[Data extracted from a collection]
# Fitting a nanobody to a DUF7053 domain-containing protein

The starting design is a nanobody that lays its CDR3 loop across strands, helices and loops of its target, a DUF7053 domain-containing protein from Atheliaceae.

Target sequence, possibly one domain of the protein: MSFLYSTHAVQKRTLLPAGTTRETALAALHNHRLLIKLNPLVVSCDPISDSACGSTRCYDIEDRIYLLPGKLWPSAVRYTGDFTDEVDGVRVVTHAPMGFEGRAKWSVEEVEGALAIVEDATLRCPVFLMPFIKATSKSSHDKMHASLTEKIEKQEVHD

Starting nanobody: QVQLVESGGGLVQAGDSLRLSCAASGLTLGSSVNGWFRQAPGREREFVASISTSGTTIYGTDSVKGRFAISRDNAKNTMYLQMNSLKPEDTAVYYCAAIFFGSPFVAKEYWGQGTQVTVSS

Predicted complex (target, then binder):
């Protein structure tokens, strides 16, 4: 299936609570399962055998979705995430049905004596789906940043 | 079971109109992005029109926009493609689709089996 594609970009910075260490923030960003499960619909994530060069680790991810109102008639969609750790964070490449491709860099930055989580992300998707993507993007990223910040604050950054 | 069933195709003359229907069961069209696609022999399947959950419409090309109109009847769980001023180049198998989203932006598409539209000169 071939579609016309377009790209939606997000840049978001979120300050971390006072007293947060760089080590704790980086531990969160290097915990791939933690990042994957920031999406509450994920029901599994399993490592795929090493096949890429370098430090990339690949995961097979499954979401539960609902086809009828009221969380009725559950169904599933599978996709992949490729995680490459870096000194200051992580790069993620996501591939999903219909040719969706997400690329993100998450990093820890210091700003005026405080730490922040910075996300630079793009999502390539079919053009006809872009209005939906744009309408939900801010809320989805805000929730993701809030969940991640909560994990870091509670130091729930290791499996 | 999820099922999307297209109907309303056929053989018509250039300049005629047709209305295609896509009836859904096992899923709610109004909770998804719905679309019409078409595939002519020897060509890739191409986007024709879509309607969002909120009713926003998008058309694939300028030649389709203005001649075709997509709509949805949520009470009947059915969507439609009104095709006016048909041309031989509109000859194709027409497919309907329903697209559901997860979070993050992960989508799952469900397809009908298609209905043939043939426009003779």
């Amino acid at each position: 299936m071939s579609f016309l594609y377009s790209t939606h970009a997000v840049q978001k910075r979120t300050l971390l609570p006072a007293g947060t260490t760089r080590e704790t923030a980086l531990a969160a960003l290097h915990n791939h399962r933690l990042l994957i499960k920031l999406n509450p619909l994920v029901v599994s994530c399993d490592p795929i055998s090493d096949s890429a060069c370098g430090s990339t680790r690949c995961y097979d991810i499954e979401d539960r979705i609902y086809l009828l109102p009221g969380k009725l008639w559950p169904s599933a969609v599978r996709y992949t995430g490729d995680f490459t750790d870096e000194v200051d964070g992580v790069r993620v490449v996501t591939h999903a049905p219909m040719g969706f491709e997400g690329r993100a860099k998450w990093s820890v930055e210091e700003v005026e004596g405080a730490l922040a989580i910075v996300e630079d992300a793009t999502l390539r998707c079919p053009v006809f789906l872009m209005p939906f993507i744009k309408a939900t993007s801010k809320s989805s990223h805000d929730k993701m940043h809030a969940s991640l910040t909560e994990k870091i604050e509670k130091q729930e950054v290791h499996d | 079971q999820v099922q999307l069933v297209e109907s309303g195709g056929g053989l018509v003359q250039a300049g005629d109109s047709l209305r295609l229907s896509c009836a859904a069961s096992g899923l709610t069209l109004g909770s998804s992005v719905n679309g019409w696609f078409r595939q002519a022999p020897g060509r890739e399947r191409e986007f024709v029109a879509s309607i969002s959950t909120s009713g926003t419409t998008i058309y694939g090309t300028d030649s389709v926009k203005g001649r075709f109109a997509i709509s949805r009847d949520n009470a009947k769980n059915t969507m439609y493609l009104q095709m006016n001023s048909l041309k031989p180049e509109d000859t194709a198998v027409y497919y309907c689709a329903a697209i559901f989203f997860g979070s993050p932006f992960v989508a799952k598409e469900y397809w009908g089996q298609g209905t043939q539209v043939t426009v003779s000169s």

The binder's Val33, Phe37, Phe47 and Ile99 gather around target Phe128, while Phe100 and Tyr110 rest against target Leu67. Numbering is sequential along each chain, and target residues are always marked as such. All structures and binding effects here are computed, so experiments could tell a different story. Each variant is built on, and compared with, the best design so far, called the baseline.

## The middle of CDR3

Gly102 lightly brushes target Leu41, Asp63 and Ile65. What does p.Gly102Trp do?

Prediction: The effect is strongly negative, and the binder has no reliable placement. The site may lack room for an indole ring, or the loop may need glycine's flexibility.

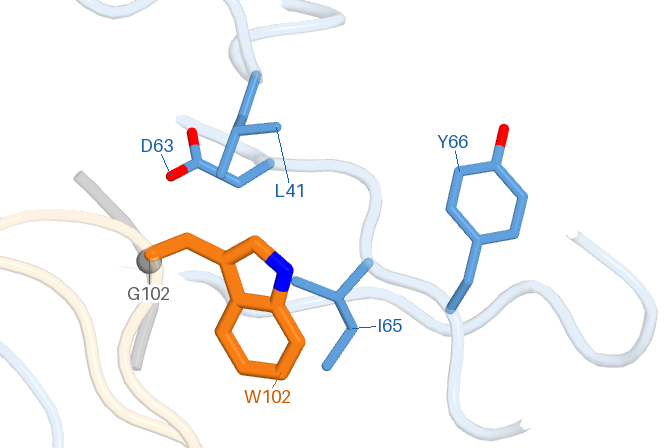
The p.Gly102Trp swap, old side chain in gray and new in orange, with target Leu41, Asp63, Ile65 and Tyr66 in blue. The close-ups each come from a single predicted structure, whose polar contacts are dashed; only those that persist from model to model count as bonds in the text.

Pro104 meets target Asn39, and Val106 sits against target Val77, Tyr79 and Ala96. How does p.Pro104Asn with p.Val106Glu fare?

▶ _GOAL OF THE EXERCISE_
Look through the records above and please copy every line in which the string "loop" occurs.

▶ _EXERCISE RESULT_
The starting design is a nanobody that lays its CDR3 loop across strands, helices and loops of its target, a DUF7053 domain-containing protein from Atheliaceae.
Prediction: The effect is strongly negative, and the binder has no reliable placement. The site may lack room for an indole ring, or the loop may need glycine's flexibility.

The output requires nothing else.